● ASSIGNMENT: All lines in the material with the string "keeps" should be listed.

DATASET below:

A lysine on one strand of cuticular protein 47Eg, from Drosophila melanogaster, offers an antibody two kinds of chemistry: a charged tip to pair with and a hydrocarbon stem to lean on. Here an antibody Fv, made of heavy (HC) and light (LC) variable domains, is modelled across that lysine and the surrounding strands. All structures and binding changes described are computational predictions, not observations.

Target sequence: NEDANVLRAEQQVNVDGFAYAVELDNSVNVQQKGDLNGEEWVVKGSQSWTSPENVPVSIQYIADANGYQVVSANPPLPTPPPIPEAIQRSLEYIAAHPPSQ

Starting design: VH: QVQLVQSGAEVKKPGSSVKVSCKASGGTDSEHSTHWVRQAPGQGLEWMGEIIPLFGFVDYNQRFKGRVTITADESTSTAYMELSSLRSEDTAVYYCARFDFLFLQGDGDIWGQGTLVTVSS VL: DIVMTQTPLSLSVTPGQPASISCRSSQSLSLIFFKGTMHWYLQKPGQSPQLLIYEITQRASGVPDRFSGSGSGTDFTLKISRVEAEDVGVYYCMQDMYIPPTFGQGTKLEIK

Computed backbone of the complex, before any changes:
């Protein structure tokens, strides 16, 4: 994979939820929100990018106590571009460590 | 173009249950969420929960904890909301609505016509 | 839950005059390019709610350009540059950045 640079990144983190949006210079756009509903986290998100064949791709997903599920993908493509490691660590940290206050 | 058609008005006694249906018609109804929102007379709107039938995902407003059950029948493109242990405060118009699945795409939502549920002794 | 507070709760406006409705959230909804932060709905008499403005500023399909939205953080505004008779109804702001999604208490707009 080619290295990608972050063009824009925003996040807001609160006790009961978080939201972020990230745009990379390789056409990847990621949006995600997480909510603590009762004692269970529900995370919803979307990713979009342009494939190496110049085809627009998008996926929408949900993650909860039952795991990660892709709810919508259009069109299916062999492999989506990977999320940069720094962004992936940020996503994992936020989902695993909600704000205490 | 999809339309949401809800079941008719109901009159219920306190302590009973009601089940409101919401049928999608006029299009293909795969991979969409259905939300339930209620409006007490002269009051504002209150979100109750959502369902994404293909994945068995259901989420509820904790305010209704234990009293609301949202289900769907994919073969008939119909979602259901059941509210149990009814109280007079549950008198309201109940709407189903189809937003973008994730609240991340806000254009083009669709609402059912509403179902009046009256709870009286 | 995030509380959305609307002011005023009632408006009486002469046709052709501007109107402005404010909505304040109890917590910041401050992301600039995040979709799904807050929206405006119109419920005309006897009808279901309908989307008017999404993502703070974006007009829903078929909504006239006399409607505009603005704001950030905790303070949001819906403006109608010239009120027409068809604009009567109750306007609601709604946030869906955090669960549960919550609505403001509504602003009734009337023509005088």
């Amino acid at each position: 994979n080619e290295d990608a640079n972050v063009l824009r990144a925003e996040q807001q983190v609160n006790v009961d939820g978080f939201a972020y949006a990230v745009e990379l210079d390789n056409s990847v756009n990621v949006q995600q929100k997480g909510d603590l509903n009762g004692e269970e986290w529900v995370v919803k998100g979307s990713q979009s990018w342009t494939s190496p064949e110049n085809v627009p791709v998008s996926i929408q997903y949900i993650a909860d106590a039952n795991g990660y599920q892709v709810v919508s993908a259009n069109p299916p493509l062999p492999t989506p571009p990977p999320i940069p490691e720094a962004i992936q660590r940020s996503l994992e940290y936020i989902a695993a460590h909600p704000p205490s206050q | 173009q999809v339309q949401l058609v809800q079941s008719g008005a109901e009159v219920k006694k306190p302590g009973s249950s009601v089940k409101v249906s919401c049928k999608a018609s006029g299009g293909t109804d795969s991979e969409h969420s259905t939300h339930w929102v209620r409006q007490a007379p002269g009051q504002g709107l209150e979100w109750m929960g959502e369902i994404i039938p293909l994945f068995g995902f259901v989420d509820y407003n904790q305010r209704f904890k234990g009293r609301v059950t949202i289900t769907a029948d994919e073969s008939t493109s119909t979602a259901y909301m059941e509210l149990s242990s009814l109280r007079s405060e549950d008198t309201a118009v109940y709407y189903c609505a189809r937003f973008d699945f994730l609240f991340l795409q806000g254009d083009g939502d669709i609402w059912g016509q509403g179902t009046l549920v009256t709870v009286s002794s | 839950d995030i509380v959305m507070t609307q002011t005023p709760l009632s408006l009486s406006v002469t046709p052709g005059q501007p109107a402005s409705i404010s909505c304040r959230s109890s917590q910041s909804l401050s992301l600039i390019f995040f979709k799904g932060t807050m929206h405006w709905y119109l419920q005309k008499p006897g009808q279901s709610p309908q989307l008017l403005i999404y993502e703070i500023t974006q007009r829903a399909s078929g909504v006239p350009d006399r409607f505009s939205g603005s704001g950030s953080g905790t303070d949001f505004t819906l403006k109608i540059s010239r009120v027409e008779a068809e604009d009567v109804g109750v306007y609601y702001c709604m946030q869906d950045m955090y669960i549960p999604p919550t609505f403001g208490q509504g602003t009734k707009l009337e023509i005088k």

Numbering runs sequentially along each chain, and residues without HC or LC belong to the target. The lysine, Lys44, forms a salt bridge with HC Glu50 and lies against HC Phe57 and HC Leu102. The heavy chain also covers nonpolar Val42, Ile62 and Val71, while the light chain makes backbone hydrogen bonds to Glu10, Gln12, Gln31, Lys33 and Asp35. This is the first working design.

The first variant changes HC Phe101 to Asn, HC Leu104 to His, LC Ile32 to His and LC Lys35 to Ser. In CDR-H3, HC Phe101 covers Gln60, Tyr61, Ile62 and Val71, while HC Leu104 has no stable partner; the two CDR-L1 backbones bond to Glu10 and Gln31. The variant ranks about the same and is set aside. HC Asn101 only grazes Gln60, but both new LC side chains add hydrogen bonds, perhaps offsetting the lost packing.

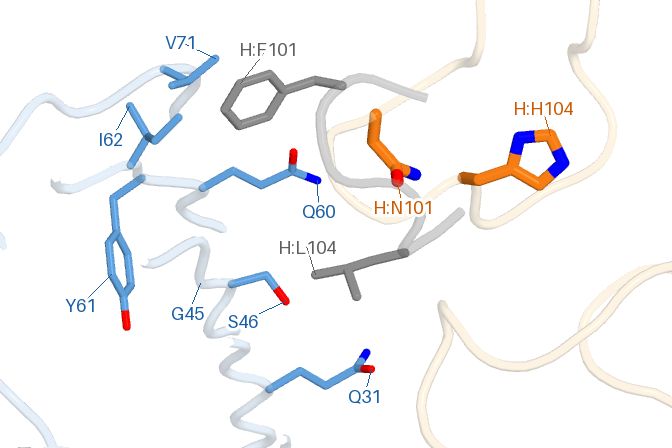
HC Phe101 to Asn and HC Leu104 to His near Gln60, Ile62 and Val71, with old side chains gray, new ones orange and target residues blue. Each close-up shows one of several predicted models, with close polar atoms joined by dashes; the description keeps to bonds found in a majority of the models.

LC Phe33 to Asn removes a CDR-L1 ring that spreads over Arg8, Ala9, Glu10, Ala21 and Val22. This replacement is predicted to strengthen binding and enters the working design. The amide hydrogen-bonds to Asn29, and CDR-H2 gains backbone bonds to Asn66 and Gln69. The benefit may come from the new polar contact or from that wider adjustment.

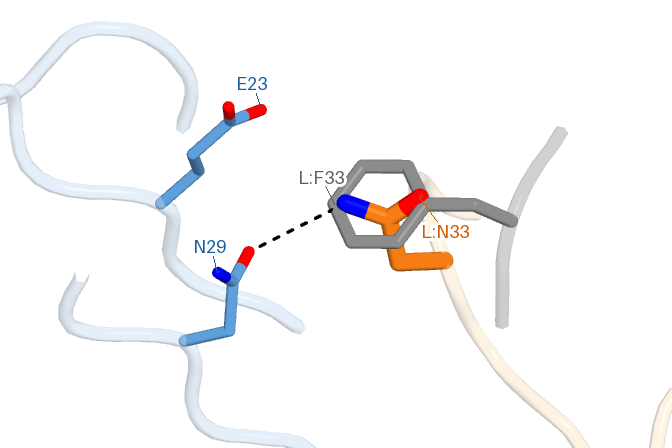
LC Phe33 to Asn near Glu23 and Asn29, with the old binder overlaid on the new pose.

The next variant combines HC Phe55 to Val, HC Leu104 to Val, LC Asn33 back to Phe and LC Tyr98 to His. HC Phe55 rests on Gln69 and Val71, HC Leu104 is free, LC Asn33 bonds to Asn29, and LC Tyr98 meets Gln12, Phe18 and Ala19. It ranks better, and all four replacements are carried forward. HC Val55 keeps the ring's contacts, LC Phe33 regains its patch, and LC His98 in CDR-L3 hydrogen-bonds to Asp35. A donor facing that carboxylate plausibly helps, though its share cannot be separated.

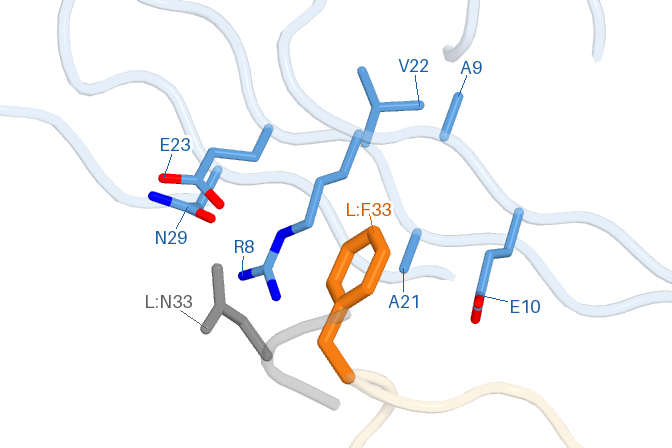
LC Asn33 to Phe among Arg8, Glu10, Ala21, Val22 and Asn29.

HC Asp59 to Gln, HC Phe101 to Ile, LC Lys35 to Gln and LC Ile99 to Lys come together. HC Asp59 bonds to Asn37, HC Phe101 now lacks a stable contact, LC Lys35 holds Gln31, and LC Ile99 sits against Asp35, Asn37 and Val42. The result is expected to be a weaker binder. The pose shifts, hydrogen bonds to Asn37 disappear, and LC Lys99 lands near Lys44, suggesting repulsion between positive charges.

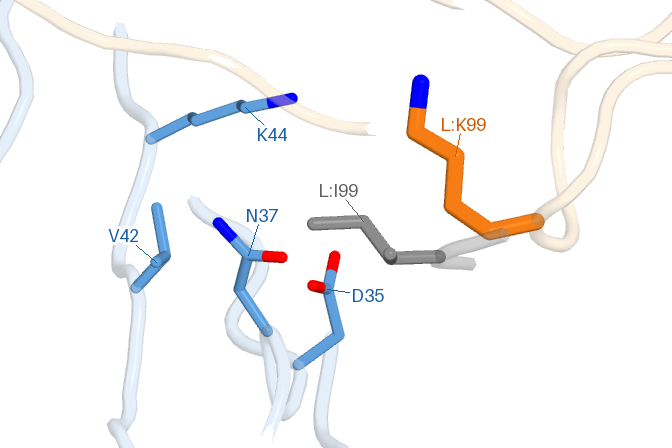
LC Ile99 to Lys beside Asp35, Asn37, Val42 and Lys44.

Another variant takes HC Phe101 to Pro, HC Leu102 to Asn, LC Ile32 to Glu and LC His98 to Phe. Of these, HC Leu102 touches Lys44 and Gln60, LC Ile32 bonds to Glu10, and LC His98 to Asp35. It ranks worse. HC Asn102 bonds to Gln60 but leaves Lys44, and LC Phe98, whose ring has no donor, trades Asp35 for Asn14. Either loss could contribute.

End of DATASET.

● RESULT:
HC Phe101 to Asn and HC Leu104 to His near Gln60, Ile62 and Val71, with old side chains gray, new ones orange and target residues blue. Each close-up shows one of several predicted models, with close polar atoms joined by dashes; the description keeps to bonds found in a majority of the models.
The next variant combines HC Phe55 to Val, HC Leu104 to Val, LC Asn33 back to Phe and LC Tyr98 to His. HC Phe55 rests on Gln69 and Val71, HC Leu104 is free, LC Asn33 bonds to Asn29, and LC Tyr98 meets Gln12, Phe18 and Ala19. It ranks better, and all four replacements are carried forward. HC Val55 keeps the ring's contacts, LC Phe33 regains its patch, and LC His98 in CDR-L3 hydrogen-bonds to Asp35. A donor facing that carboxylate plausibly helps, though its share cannot be separated.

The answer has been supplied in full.